Background information
- Born: Seth Marton
- Genres: Hip hop
- Occupations: Rapper; singer;
- Years active: 2003–present
- Label: High Score
- Website: sethsentry.com

= Seth Sentry =

Australian hip hop recording artist

Seth Marton, who performs by his stage name Seth Sentry, is an Australian hip hop recording artist. He has released one extended play and three studio albums. At the ARIA Music Awards of 2015, he won the ARIA Award for Best Urban Album for his second album, Strange New Past. He was the first Australian rapper to perform on a US talk show, Jimmy Kimmel Live!, and has headlined shows all around the country.

== Biography ==
Seth Sentry grew up in Sorrento, Melbourne.
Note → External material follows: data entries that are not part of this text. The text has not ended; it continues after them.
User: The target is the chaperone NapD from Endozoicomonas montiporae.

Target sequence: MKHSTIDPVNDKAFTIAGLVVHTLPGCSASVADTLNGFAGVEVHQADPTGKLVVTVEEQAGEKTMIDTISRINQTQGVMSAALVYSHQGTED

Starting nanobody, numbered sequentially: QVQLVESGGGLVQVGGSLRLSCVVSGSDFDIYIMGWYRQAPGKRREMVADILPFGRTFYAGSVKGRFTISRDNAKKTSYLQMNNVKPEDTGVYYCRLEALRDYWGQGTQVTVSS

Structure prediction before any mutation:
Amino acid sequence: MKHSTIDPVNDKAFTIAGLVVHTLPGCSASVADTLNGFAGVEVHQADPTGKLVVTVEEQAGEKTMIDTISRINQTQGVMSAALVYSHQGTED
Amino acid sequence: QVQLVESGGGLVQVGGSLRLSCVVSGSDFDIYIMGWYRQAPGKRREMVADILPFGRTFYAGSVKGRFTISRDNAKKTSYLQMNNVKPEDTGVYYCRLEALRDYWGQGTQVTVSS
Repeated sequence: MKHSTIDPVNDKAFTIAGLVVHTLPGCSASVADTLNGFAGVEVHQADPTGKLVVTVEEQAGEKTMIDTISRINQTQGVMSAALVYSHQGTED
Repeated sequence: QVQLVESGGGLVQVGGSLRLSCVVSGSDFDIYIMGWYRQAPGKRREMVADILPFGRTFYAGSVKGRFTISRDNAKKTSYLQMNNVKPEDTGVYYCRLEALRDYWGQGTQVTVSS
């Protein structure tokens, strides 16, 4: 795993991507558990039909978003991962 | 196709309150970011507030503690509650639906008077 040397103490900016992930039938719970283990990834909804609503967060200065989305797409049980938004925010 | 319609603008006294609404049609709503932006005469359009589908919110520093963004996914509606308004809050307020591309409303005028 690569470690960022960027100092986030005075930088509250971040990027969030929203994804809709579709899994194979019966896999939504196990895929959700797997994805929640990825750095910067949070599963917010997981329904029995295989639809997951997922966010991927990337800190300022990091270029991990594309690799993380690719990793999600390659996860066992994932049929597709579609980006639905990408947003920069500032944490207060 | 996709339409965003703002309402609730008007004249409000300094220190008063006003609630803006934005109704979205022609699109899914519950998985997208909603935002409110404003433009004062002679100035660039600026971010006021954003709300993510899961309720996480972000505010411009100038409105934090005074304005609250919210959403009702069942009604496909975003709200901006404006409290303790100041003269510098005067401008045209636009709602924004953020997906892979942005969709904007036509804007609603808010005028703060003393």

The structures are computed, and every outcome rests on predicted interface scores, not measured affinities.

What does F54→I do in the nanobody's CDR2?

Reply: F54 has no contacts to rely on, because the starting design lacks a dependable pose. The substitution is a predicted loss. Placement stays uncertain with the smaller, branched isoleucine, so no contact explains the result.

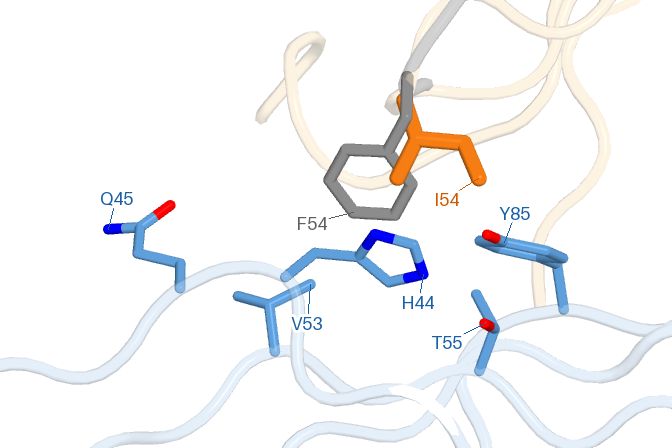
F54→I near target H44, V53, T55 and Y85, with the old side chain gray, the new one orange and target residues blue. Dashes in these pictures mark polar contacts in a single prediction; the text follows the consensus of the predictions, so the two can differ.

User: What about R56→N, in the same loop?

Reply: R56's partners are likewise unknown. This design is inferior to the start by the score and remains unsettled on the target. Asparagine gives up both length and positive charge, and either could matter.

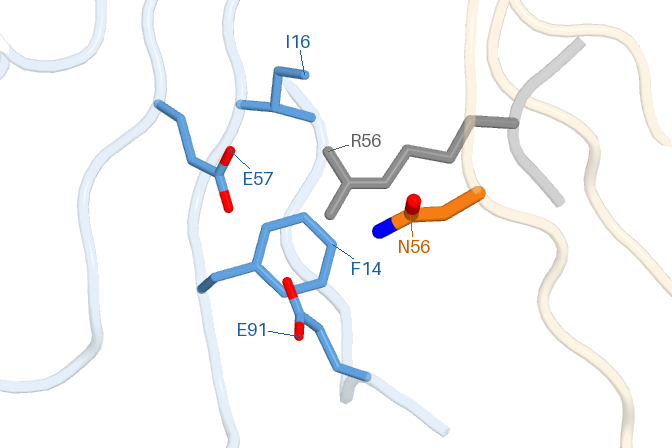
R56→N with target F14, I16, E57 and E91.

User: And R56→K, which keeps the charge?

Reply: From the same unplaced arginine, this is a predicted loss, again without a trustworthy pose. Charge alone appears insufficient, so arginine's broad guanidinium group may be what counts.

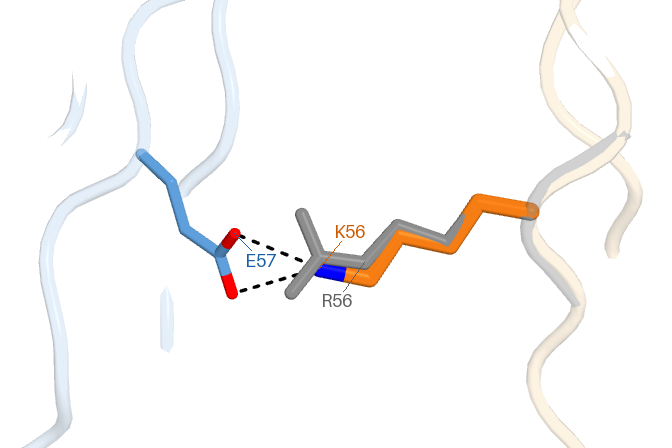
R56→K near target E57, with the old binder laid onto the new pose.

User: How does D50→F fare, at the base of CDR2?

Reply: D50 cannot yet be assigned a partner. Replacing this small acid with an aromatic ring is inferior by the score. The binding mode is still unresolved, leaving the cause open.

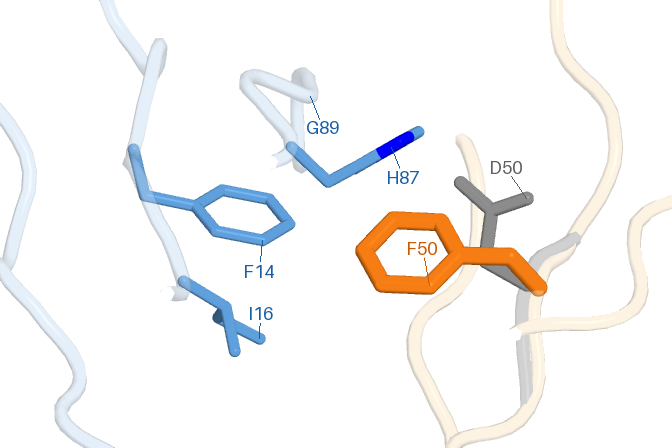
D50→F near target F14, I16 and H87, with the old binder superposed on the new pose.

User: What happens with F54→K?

Sentry's first public appearances were during live performances with Melbourne hip hop and drum and bass outfit, D.S.O.L. in 2003. In 2005 he reached third place in the Revolver Battles competition, in addition to organising and appearing in a weekly hip hop night at The Old Colonial venue in Fitzroy—Sentry's involvement with the Old Colonial led to an appearance on The Forthwrite Mixtape in 2007 and a guest appearance on Pez's 2008 album, A Mind of My Own.

After posting a number of songs on Triple J's Unearthed website, he was selected by Steph Hughes, host of the station's Home & Hosed programme, as a "Featured Artist". Sentry's "The Waitress Song" became the most downloaded track on the website and went on to reach No. 31 in Triple J's Hottest 100 of 2009 and appeared on the compilation The Best of Australian Hip Hop Vol. 1. "Simple Game", Sentry's second single, received high rotation on Triple J. He followed with a 31-date national tour supporting Pez.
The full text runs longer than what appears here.